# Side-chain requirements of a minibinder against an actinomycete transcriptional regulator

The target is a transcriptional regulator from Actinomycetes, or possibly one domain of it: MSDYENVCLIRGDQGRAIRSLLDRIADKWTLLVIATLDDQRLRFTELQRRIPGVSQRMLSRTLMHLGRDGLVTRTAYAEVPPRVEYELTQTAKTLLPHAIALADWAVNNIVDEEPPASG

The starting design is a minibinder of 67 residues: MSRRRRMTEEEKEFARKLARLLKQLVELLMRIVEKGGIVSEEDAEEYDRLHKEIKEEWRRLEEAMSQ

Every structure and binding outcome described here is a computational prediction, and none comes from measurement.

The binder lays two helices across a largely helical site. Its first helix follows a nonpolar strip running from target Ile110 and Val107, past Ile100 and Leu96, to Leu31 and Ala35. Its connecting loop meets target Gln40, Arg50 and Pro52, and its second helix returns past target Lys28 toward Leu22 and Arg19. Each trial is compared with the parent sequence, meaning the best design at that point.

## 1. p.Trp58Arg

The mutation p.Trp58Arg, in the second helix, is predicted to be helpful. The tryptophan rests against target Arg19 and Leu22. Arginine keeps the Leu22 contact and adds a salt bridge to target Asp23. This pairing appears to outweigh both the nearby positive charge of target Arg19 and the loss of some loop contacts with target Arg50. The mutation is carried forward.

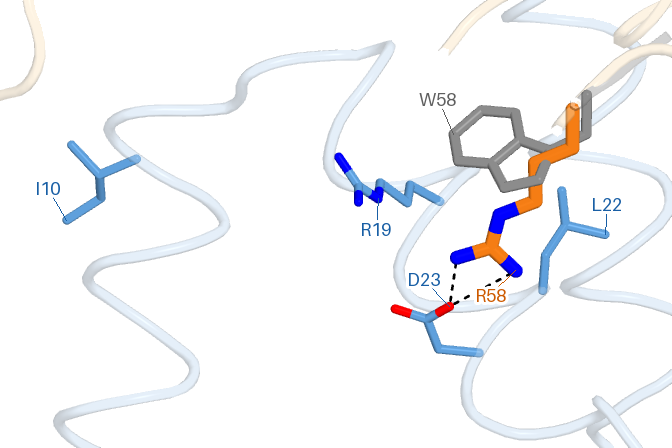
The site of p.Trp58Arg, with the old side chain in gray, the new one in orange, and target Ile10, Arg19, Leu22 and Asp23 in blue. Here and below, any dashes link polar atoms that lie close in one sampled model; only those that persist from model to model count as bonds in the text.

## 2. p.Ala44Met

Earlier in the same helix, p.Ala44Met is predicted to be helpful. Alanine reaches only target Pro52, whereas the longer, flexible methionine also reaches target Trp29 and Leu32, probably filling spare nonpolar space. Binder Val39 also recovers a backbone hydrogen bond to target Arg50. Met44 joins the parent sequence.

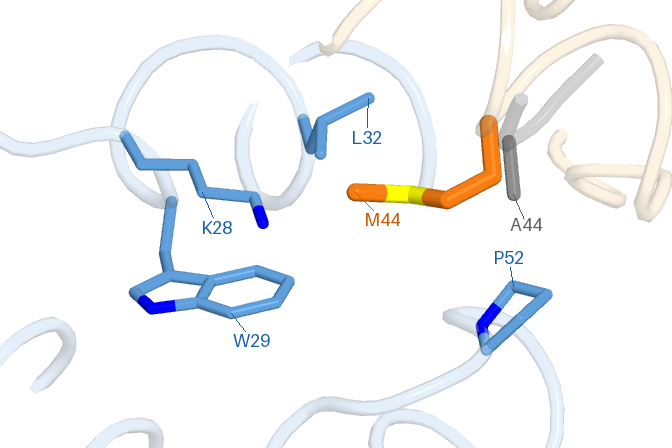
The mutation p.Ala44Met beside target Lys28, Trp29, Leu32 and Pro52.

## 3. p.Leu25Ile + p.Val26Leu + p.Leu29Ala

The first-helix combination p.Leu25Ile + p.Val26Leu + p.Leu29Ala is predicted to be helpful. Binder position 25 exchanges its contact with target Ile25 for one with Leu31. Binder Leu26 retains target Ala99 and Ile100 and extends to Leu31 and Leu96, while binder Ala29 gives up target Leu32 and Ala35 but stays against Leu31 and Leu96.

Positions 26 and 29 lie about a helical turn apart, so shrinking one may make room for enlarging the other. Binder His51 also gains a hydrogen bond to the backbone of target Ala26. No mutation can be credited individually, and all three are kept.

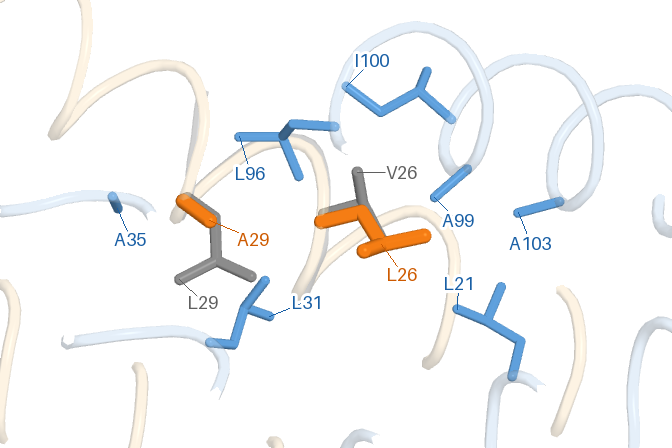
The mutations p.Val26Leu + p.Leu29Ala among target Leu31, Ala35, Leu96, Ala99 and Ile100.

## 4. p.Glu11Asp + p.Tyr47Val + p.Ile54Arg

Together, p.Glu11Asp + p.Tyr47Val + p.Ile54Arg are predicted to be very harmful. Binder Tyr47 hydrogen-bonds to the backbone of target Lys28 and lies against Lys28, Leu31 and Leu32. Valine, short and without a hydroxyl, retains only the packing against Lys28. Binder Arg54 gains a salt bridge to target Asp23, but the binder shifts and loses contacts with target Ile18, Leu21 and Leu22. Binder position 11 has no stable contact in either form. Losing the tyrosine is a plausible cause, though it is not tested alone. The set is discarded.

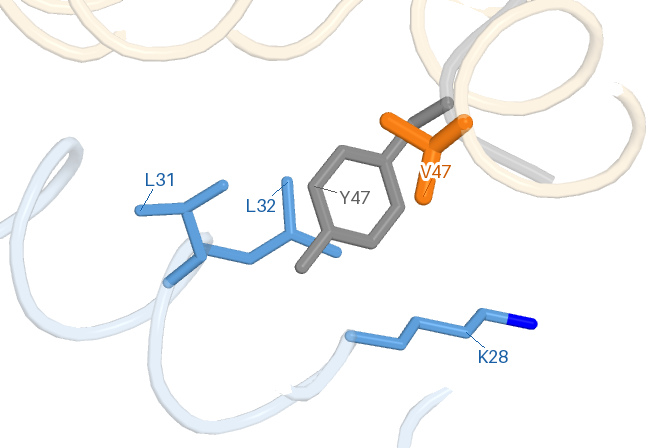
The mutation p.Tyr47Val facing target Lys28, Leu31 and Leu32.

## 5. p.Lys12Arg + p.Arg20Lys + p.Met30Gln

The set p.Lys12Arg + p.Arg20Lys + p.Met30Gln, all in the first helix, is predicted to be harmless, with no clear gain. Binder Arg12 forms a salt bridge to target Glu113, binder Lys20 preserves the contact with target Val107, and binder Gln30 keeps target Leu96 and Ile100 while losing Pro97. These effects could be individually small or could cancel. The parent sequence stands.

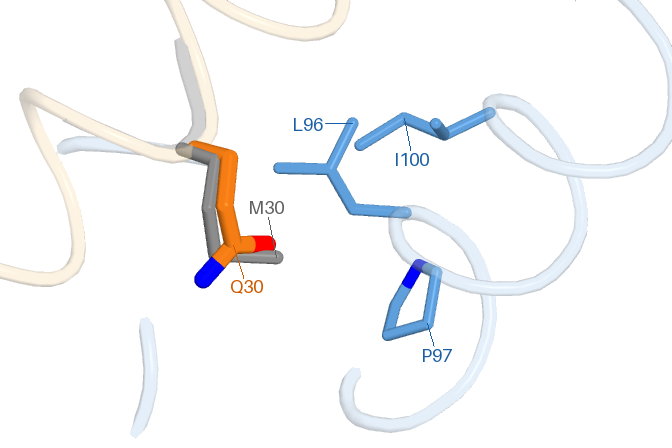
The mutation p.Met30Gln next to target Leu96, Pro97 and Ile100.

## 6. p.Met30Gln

------

* _Your objective_: Nothing but the lines from the line containing "The first-helix combination" through the last line of the material may be output, and they must be copied exactly, without pictures.

* _Problem solution_:
The first-helix combination p.Leu25Ile + p.Val26Leu + p.Leu29Ala is predicted to be helpful. Binder position 25 exchanges its contact with target Ile25 for one with Leu31. Binder Leu26 retains target Ala99 and Ile100 and extends to Leu31 and Leu96, while binder Ala29 gives up target Leu32 and Ala35 but stays against Leu31 and Leu96.

Positions 26 and 29 lie about a helical turn apart, so shrinking one may make room for enlarging the other. Binder His51 also gains a hydrogen bond to the backbone of target Ala26. No mutation can be credited individually, and all three are kept.

The mutations p.Val26Leu + p.Leu29Ala among target Leu31, Ala35, Leu96, Ala99 and Ile100.

## 4. p.Glu11Asp + p.Tyr47Val + p.Ile54Arg

Together, p.Glu11Asp + p.Tyr47Val + p.Ile54Arg are predicted to be very harmful. Binder Tyr47 hydrogen-bonds to the backbone of target Lys28 and lies against Lys28, Leu31 and Leu32. Valine, short and without a hydroxyl, retains only the packing against Lys28. Binder Arg54 gains a salt bridge to target Asp23, but the binder shifts and loses contacts with target Ile18, Leu21 and Leu22. Binder position 11 has no stable contact in either form. Losing the tyrosine is a plausible cause, though it is not tested alone. The set is discarded.

The mutation p.Tyr47Val facing target Lys28, Leu31 and Leu32.

## 5. p.Lys12Arg + p.Arg20Lys + p.Met30Gln

The set p.Lys12Arg + p.Arg20Lys + p.Met30Gln, all in the first helix, is predicted to be harmless, with no clear gain. Binder Arg12 forms a salt bridge to target Glu113, binder Lys20 preserves the contact with target Val107, and binder Gln30 keeps target Leu96 and Ile100 while losing Pro97. These effects could be individually small or could cancel. The parent sequence stands.

The mutation p.Met30Gln next to target Leu96, Pro97 and Ile100.

## 6. p.Met30Gln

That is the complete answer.